Your personal response to the film will have a lot to do with your beliefs regarding documentary film techniques and the nature of truth. To me, the film's great strength is Polley's attempt to acknowledge and even present the jagged, asymmetrical, malleable nature of the truth. By decentering the documentary from a single, dominant narrative point of view, her job as the director is essentially to put the Atwood quotation into action. Here's the chaos of multiple voices, here's the parallax view of a family history, and now it's time to find the imperfect shape of lived life. This is difficult since certain things remain unsaid, forgotten, or misremembered. We tell stories, we tell them a certain way, and even the mistakes and the acts of equivocation say so much about the stories that we tell and the way that we tell them (and, sometimes inadvertently, who we are as tellers and what we care about).
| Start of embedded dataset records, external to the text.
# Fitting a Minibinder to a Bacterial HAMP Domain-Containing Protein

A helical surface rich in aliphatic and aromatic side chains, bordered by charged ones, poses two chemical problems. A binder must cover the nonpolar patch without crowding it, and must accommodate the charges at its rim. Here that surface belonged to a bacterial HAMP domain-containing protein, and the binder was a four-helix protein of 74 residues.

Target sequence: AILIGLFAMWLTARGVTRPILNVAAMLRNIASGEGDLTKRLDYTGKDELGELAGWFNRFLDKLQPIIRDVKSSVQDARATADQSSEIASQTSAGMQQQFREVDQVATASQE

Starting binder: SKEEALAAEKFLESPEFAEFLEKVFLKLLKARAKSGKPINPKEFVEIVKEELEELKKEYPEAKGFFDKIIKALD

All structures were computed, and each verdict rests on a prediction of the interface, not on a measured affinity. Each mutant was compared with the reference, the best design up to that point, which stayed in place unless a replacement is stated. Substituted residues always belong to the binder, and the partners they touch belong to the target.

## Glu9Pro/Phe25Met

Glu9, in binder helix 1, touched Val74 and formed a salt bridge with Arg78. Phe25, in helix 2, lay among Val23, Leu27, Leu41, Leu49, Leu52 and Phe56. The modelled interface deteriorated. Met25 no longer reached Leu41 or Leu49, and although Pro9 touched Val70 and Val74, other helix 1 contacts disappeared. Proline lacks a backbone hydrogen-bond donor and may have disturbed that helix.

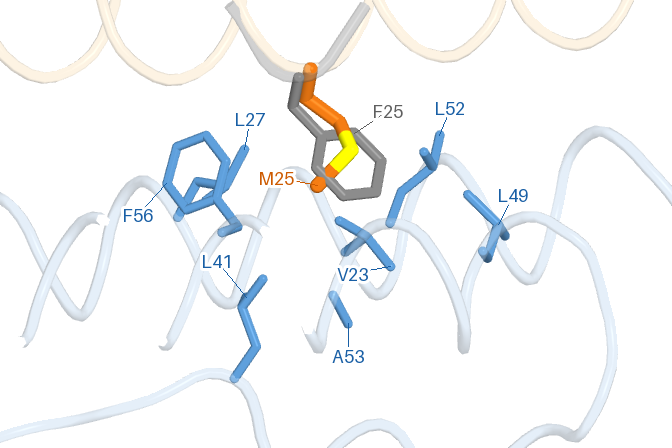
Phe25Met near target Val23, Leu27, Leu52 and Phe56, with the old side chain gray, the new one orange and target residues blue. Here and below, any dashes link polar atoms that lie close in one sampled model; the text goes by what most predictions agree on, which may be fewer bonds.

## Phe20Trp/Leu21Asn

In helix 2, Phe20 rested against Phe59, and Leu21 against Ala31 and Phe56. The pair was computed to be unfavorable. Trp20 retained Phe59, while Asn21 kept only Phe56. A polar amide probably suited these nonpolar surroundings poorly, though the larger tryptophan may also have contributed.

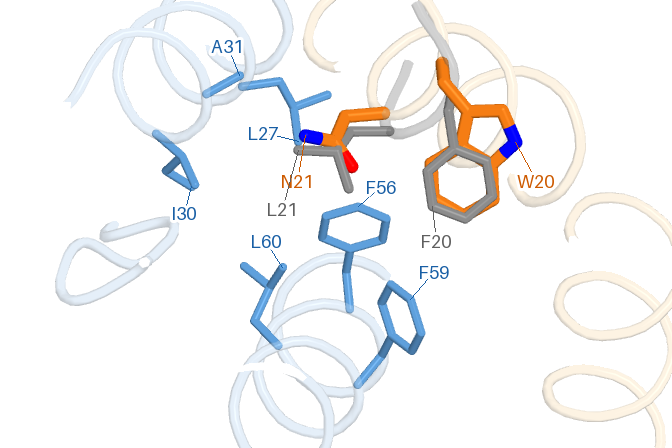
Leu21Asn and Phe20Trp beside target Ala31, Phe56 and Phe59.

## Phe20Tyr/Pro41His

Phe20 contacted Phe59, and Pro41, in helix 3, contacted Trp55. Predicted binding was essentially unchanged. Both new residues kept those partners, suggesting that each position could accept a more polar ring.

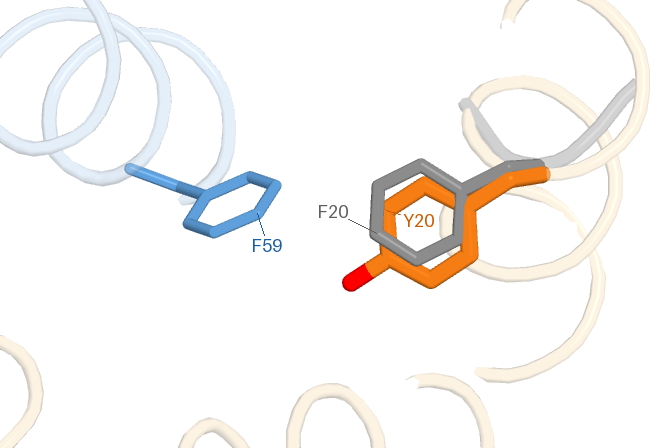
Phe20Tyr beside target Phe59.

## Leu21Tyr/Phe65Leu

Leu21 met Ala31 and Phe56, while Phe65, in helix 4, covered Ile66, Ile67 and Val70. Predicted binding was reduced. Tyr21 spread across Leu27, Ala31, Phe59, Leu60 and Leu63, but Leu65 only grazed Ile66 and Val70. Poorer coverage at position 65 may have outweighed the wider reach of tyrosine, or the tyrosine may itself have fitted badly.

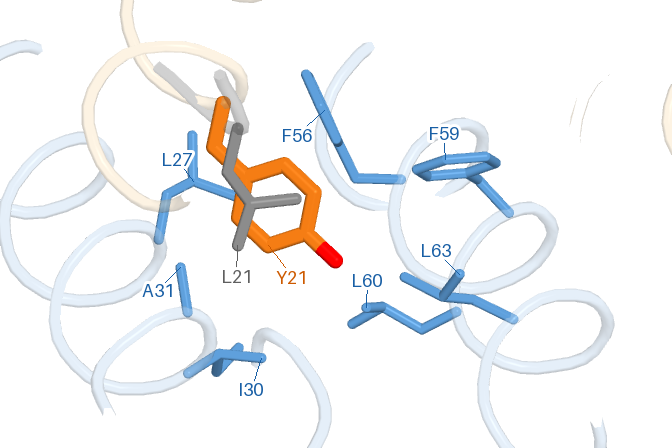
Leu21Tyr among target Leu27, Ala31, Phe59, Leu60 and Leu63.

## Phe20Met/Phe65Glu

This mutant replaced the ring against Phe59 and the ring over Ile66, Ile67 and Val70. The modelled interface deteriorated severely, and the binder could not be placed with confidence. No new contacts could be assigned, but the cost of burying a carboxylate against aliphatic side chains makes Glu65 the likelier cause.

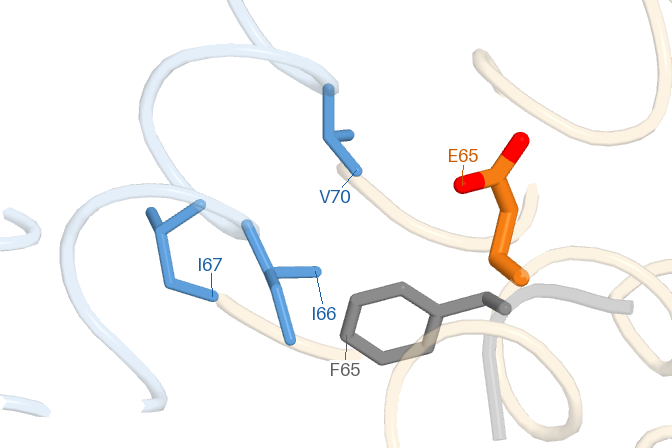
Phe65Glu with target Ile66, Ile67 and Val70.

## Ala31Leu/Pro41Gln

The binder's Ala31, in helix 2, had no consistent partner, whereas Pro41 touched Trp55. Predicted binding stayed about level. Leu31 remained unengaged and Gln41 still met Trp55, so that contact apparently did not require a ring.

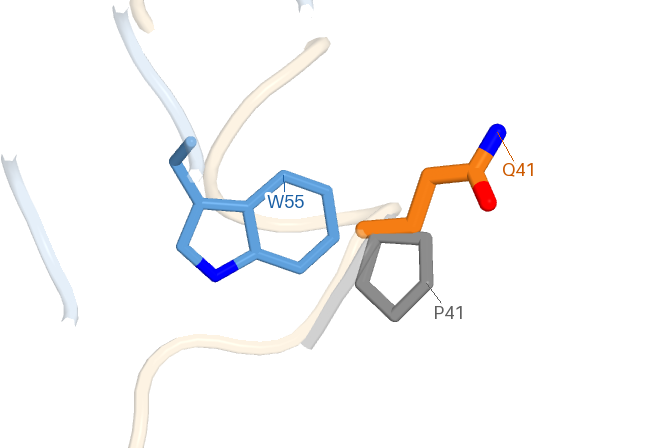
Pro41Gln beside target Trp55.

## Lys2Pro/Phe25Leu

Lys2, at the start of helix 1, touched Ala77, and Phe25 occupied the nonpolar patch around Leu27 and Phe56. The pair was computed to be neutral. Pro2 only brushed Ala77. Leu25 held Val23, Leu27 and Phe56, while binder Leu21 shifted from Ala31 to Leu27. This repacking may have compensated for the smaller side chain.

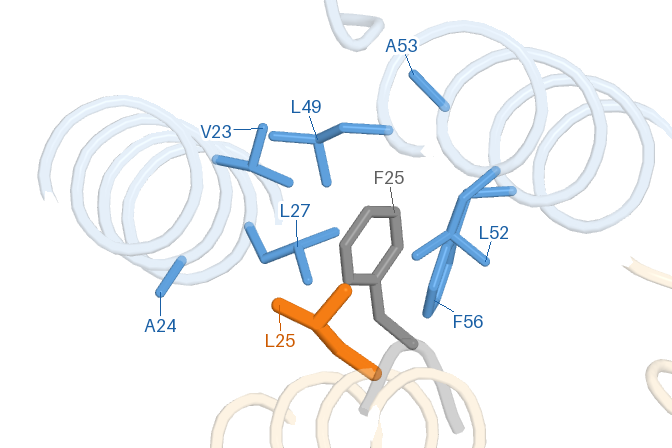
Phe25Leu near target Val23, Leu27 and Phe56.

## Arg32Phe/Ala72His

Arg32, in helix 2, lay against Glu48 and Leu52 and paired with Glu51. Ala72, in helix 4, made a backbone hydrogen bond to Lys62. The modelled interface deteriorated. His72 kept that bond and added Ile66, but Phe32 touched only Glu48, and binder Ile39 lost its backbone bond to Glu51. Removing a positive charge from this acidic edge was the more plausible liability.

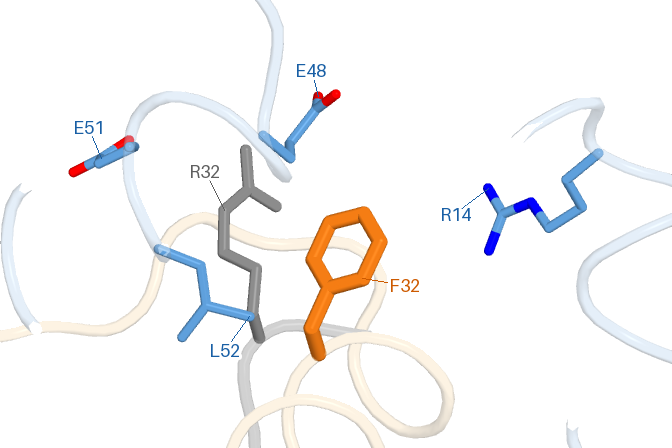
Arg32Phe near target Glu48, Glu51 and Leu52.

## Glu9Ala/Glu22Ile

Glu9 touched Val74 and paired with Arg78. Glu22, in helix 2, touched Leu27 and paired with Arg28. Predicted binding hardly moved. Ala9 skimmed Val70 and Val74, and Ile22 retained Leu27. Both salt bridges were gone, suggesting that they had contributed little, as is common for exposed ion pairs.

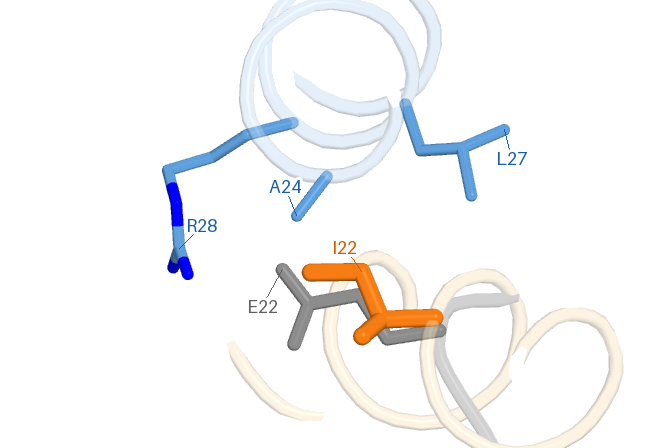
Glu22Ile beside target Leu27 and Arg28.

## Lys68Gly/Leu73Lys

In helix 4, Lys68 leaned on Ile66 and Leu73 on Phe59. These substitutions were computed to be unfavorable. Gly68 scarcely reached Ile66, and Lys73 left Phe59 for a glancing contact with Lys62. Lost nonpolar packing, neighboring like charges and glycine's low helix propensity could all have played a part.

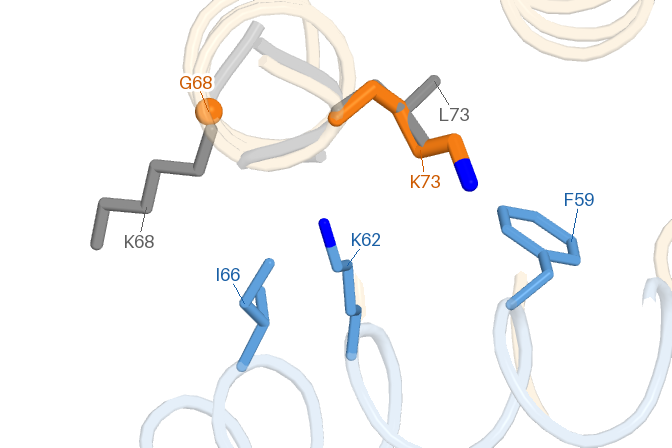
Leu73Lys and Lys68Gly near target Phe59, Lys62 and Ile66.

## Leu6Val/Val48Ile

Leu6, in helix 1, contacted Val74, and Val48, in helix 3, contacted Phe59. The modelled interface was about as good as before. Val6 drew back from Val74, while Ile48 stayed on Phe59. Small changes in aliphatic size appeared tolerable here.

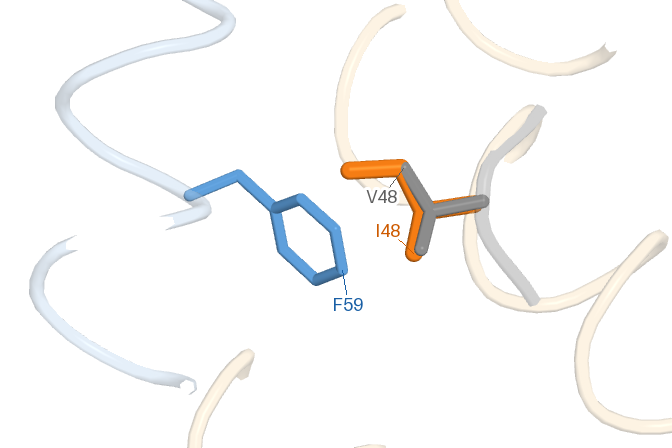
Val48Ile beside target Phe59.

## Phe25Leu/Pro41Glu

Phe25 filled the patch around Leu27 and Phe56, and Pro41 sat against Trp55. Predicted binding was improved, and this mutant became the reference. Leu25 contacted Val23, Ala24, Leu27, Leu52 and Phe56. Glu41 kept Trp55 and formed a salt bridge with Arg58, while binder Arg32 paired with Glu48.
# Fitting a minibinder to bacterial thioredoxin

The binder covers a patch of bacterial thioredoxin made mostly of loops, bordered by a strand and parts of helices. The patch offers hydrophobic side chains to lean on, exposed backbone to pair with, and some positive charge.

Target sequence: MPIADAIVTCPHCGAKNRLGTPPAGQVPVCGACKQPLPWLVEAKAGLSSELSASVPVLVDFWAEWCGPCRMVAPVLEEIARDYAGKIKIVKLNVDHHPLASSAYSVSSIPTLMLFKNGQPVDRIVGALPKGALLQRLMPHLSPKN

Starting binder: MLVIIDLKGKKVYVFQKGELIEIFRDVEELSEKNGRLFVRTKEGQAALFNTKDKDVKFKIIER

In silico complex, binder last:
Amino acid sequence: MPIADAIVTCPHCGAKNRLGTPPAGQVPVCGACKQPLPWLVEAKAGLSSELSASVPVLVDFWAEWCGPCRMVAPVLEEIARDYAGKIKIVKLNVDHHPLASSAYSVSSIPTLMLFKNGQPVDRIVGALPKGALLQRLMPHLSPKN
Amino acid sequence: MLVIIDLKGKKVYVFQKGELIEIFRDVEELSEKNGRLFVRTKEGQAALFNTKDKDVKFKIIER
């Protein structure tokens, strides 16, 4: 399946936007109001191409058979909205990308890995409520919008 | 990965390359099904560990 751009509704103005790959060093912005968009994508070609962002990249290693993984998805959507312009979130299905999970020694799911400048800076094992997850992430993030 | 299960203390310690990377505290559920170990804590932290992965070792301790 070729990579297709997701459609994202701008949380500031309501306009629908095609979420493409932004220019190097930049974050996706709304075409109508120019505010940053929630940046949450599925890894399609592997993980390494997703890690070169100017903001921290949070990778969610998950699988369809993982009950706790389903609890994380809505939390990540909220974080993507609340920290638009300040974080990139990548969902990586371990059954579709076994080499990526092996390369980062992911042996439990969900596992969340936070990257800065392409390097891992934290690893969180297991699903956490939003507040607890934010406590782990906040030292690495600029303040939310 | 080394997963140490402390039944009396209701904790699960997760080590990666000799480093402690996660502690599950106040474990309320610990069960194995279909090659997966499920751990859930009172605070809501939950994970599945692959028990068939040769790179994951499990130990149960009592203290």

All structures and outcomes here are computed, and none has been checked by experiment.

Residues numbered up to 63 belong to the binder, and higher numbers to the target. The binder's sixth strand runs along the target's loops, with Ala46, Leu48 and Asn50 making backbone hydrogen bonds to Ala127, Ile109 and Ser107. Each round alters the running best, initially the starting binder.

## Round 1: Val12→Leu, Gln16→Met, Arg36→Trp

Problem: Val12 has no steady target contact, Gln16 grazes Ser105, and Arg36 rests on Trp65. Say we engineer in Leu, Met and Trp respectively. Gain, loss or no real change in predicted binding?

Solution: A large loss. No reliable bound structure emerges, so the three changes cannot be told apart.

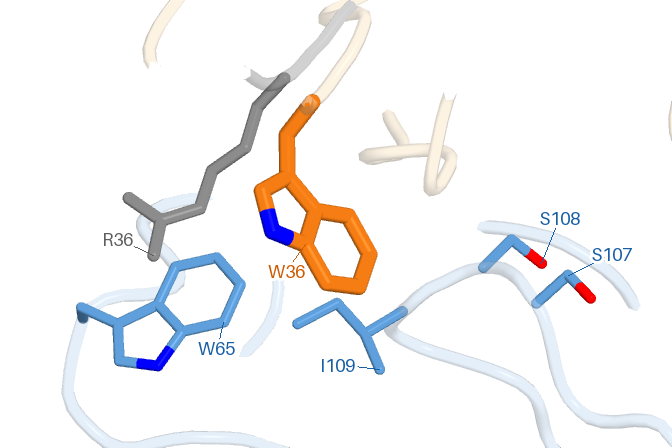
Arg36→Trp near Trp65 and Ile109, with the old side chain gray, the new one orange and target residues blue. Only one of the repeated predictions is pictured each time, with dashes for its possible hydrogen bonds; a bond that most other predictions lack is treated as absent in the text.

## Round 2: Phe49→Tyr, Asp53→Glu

It can be argued that Polley herself becomes the dominant voice over these other voices, even over her father who speaks directly into the camera in his home and also into a microphone in a recording studio -- different narratives, different tones, and yet the same voice about many of the same things. As the director, Polley's the demiurge using raw narrative material to construct a film world to contain the story of her family, and yet I think it's more complicated than just that. Each voice, though clipped, gets to present itself uniquely. Polley even acknowledges this sense of imbalance since she's the filmmaker who gets to present this story (which is itself a collection of multiple stories).


The driving impulse of this form of presentation seems more about polyphony rather than whittling all narratives down to a single and resolvable note. Life is messier than the latter, and though narrative structures seem to emerge the further away we get from the chaotic events of life, not everything becomes clear. Some things do to a certain extent, such as the portrait of Polley's mother, but even then, the story's merely clearer, not perfect. Maybe the cleverness of the structural play in Stories We Tell is necessary. It helps Polley acknowledge this power imbalance as the director, and it also functions as a kind of self-defense mechanism. The truth can hurt, and a little bit of humor and trickery offers necessary distance, something that can help make the truth a bit more palatable. (But like George Saunders said, maybe humor is what happens when the truth arrives sooner than we expect it.)

I don't want to spoil the enjoyment of Stories We Tell by saying much more, because maybe I've already said too much. I actually went into the film knowing some of its bigger secrets, and even knowing what I did, I still found so much of the documentary worthwhile as a storytelling experience as well as a formal exercise. Those immediate concerns about family and love aren't blunted by its coy delivery or the esoteric meta concerns, and that may say something about the way certain stories resonate with us, both because of how they're told and regardless of how they're told.

Stories We Tell is screening as part of DOC NYC at SVA on Sunday 11/17 at 11:00am. Sarah Polley is expected to be in attendance.